Rebranded animal feed
You’ve heard the term “cereal” your whole life, but at the turn of the last century, these grains were primarily used as animal feed. Industrial milling created a massive surplus of grain byproducts, so the industry got creative. They used the same machines that made “kibble” for livestock to extrude “flakes” for humans. They rebranded low-cost animal filler as a “scientific” breakfast, and we’ve been eating like prize-winning cattle ever since.
The Verdict
The Food Pyramid was never a medical prescription. It was a sales brochure for the grain industry.
For a diabetic, following the Pyramid isn’t “balanced eating” – it’s participating in a 40-year-old marketing campaign that has failed us. It’s time to stop building our health on a foundation of rebranded animal feed.
Trash
It is time to take that food pyramid and throw it into the trash can of history, right alongside other “expert” advice like smoking for relaxation or using leeches to balance the humors.

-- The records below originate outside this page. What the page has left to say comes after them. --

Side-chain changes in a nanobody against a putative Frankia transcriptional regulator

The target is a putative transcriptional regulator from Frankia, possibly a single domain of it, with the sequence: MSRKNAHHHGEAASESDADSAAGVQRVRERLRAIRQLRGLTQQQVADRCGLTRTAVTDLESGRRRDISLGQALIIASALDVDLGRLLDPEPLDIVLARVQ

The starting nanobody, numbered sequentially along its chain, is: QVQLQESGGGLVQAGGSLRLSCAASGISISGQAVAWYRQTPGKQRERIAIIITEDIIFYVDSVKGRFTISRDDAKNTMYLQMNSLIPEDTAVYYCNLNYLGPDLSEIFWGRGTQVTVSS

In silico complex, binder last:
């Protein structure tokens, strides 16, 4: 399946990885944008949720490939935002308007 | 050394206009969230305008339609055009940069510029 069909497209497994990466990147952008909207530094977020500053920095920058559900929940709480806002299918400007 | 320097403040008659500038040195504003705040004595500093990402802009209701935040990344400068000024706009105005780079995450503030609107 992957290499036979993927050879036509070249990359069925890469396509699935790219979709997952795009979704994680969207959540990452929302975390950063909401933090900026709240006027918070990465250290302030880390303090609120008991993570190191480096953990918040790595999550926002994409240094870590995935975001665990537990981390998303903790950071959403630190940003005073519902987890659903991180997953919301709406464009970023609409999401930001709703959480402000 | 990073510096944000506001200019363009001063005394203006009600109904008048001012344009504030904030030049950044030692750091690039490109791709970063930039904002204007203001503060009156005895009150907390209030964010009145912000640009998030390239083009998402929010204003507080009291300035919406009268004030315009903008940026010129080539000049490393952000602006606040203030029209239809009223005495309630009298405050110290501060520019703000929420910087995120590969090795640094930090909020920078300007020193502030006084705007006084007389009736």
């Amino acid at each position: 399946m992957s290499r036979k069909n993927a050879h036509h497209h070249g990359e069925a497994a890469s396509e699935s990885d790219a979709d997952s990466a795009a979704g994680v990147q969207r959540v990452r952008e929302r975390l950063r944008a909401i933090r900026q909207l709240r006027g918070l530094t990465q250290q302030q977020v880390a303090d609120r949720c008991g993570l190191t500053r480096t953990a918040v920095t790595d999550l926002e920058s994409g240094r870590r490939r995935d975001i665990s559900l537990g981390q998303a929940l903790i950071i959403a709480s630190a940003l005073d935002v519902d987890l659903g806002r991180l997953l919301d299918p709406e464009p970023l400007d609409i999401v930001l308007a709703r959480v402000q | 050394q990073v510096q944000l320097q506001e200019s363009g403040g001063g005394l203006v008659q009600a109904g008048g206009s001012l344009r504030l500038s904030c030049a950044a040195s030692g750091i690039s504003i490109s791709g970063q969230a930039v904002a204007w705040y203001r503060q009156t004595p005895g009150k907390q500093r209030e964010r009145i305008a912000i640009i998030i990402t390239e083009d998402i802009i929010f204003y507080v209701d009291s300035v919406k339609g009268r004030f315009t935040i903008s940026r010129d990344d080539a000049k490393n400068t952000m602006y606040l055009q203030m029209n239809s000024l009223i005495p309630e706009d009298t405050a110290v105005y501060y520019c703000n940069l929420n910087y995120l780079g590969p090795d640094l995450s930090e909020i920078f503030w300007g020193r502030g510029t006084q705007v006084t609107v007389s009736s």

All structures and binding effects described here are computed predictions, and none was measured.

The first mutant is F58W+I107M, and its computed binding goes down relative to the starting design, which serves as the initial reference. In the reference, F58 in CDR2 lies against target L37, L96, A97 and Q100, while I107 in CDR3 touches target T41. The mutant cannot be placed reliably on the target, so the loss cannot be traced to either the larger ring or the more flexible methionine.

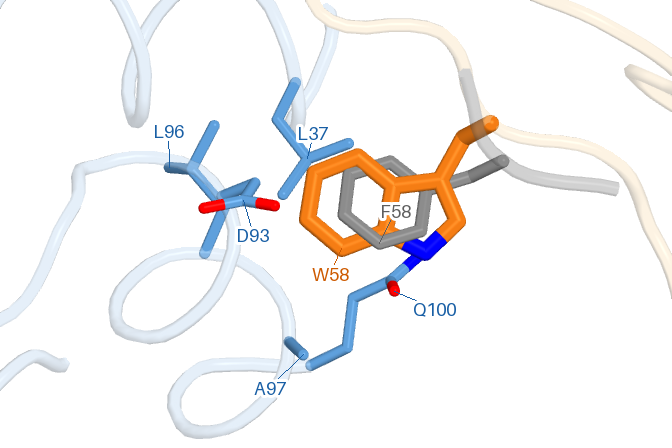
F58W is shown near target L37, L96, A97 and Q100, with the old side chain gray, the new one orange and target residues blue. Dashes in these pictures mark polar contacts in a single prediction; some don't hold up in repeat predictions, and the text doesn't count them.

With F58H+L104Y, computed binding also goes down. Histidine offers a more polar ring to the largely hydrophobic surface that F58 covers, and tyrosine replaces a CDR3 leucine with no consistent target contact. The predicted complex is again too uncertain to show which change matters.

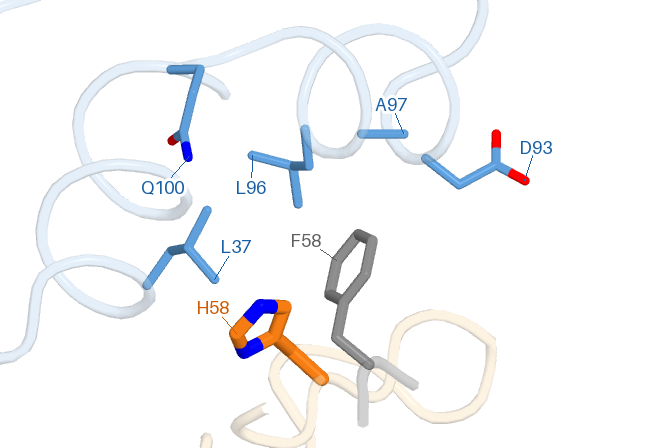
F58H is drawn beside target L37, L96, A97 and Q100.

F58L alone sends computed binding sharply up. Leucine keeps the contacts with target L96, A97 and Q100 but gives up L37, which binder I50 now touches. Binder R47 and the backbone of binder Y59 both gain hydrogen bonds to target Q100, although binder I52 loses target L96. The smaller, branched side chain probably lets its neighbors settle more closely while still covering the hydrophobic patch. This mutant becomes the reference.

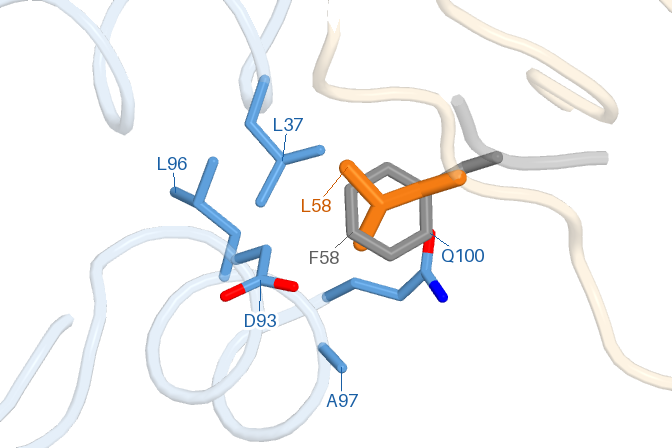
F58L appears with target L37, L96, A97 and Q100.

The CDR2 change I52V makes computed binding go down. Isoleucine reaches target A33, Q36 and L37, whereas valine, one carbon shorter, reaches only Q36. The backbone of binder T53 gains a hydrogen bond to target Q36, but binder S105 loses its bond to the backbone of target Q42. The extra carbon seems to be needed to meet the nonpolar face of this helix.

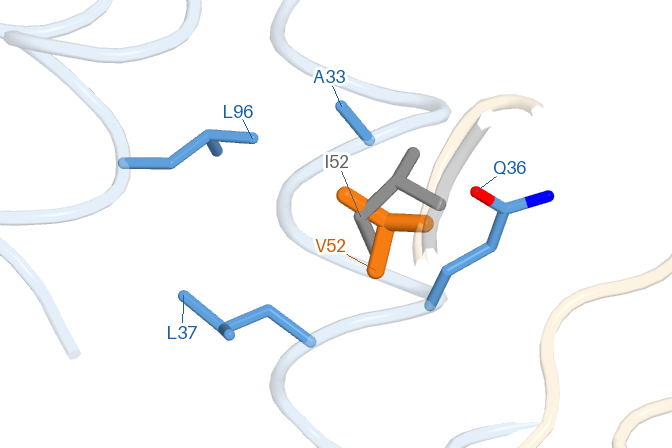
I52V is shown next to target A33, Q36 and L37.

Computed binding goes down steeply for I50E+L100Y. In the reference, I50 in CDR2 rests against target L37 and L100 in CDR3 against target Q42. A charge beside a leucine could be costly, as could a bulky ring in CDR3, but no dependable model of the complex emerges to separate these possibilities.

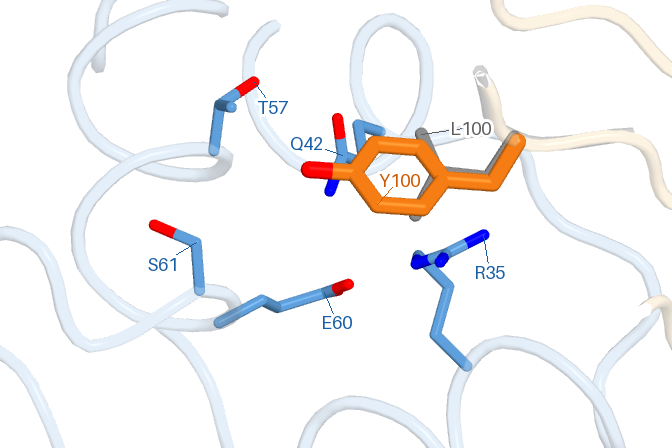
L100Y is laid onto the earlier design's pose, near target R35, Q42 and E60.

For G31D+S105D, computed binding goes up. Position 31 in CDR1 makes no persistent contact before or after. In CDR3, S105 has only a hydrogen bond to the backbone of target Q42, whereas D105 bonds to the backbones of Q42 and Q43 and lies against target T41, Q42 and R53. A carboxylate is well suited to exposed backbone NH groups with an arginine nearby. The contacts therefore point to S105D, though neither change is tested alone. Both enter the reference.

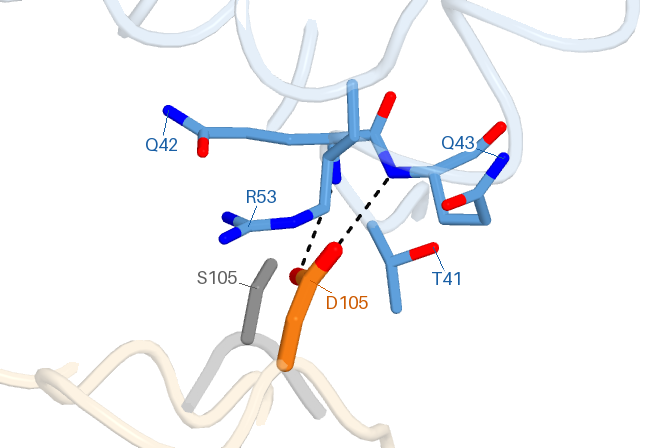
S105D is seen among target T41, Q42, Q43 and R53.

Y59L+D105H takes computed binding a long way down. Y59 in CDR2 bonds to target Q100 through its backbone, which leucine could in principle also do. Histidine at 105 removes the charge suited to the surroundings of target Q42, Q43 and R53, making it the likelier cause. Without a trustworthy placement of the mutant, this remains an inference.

The new “foundation” doesn’t have a base of grains. It doesn’t have “healthy” black rice or “diabetic” bread holding it up.
- The base should be real, whole proteins and healthy fats. Eggs, cheese, grass-fed meats, and the nutrient-dense vegetables are what keep blood sugar flat and support metabolic health.
- The peak of that pyramid, for me, is the ultimate freedom: Fasting. The realization that I don’t need to be constantly “refueled” by a starch-delivery system. That taking a break from eating – giving our organs a rest and time to recuperate – is just as important to our metabolic health as what we eat.
Once you see the blueprint for what it is – a design for dependency – you can finally stop building a metabolic house of cards and start building your own health, on a stronger foundation. Whole foods, not whole grains. Essential nutrients, not marketing bullshit.